Au début, quand le magma commence à monter sous l’édifice volcanique, il est soumis à près d’un millier de fois la pression atmosphérique. À de telles profondeurs, le magma est un fluide visqueux avec abondance de cristaux à l’intérieur, mais il est en grande partie dépourvu de bulles. L’absence de bulles ne veut pas dire qu’il n’y a pas de gaz, mais ce dernier est principalement dissous dans le magma. On estime qu’entre 1 et 5 % de la masse de magma à cette profondeur est composée de gaz piégé à l’intérieur.

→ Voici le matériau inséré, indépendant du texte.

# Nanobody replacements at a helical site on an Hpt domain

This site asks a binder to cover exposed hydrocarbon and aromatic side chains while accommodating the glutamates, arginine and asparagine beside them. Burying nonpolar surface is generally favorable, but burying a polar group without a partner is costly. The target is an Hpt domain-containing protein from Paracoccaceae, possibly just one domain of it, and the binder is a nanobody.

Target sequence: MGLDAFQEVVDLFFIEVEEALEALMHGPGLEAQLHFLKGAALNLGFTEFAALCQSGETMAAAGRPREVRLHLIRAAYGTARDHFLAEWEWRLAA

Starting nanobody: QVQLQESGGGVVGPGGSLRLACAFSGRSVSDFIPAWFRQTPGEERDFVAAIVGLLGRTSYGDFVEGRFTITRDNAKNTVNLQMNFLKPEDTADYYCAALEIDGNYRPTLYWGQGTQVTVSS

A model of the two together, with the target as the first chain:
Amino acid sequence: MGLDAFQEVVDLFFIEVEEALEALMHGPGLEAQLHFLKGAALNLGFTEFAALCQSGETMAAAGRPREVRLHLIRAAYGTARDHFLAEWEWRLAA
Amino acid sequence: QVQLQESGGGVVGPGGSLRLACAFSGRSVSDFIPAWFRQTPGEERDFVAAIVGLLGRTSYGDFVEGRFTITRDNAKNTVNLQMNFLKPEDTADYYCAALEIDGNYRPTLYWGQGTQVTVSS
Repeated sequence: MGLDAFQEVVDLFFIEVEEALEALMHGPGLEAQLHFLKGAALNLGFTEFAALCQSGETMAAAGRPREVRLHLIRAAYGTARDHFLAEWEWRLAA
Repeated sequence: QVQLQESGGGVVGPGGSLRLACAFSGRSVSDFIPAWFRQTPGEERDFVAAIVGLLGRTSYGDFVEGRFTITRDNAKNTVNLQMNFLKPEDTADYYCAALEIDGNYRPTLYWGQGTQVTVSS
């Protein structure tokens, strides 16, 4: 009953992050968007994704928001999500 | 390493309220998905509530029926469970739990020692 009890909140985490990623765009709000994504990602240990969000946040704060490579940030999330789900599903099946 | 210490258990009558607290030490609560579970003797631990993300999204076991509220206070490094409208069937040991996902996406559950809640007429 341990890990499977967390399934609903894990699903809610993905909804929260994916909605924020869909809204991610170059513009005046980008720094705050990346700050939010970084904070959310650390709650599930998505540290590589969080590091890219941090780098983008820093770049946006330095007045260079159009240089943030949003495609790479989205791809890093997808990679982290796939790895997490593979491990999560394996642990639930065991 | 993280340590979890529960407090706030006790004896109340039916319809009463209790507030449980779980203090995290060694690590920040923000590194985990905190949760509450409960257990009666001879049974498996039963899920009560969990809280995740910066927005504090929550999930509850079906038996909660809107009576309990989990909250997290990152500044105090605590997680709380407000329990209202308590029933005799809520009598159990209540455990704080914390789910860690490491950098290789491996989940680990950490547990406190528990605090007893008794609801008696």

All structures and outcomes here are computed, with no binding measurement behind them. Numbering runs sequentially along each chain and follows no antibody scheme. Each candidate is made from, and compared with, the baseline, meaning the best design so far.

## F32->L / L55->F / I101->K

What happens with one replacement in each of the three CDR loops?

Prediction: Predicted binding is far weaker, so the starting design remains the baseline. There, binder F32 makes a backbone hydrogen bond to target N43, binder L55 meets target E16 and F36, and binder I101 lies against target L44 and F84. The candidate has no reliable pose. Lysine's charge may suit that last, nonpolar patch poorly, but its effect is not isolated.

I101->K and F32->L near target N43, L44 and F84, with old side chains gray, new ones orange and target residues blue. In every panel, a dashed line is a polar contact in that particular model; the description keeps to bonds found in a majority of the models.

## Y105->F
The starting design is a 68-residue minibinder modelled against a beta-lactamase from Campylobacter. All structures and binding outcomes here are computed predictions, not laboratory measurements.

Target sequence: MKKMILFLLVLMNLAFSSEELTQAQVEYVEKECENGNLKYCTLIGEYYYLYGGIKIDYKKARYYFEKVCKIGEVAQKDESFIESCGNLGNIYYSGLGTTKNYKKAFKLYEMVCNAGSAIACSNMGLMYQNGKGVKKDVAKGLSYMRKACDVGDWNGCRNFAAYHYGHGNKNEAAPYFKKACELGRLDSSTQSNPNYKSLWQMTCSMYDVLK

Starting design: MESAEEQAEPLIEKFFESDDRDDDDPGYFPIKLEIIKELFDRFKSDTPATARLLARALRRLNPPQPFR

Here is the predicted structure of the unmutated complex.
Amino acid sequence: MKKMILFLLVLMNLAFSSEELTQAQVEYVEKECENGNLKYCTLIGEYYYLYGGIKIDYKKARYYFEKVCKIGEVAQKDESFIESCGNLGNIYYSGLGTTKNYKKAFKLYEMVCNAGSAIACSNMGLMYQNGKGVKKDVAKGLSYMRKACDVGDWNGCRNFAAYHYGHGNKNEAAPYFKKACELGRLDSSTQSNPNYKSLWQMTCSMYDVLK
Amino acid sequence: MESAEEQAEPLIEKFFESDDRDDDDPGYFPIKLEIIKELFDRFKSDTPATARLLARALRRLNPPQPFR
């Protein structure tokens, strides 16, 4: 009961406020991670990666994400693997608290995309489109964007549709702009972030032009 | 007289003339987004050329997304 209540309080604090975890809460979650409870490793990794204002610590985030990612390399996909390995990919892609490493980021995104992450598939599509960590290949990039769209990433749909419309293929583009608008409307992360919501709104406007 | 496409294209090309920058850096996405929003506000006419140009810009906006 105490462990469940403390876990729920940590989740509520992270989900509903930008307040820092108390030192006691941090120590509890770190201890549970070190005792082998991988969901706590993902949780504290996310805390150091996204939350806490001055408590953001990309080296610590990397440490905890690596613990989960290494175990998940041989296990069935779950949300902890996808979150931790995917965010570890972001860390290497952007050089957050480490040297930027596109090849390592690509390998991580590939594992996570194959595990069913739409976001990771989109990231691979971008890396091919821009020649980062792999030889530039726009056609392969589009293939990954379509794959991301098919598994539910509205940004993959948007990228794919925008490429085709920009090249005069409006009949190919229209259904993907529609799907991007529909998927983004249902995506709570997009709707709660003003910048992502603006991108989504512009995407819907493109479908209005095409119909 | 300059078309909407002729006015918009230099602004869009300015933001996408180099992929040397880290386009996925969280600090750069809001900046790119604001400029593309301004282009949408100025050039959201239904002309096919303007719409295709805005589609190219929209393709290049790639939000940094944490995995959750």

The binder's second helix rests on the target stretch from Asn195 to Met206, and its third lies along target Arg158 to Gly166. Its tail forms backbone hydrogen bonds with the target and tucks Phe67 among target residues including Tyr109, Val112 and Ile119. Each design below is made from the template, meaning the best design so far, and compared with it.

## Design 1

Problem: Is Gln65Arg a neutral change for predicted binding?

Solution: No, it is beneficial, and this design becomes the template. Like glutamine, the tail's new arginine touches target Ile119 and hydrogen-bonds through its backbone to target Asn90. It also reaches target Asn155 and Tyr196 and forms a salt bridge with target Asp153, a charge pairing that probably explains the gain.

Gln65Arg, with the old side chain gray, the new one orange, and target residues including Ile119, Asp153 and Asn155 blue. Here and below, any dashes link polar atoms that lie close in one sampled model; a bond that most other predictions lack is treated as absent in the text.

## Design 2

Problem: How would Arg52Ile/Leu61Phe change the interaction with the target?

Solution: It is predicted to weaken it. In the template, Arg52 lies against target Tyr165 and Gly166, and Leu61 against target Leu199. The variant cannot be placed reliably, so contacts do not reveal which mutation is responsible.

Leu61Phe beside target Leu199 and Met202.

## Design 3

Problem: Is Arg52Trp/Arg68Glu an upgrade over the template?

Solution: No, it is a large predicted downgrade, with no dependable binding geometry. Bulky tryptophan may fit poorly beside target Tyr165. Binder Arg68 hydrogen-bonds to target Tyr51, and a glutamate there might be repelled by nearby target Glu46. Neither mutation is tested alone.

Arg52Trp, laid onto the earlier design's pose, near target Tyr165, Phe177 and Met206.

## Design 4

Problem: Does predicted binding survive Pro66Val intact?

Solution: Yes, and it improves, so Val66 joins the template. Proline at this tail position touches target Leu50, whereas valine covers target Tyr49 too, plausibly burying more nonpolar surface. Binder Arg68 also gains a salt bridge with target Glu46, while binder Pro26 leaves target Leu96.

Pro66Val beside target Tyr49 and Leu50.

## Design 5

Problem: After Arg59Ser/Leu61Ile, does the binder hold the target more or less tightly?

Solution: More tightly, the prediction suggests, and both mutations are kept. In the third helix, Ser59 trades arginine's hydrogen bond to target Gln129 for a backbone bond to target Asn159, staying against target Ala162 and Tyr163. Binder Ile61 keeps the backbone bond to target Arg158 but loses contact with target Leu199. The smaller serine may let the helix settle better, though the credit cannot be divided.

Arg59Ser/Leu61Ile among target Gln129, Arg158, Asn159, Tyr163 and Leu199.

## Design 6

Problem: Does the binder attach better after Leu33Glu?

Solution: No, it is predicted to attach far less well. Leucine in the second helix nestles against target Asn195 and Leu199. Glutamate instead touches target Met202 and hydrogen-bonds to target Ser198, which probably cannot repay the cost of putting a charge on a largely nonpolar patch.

Le magma, même dépourvu de bulles, monte en raison de la flottabilité. Il est moins dense que la roche encaissante plus froide qui l’entoure. Au début, il s’élève en général péniblement, mais il accélère en atteignant des profondeurs plus faibles. Des changements importants se produisent dans la masse en fusion, en même temps que la pression de confinement diminue. De plus en plus de bulles commencent à apparaître, qui font chuter la densité globale du fluide. En se dilatant, ces bulles accentuent la perte de densité, ce qui facilite l’ascension du magma. Les bulles transforment ensuite le magma en lambeaux, jusqu’à son expulsion hors du cratère.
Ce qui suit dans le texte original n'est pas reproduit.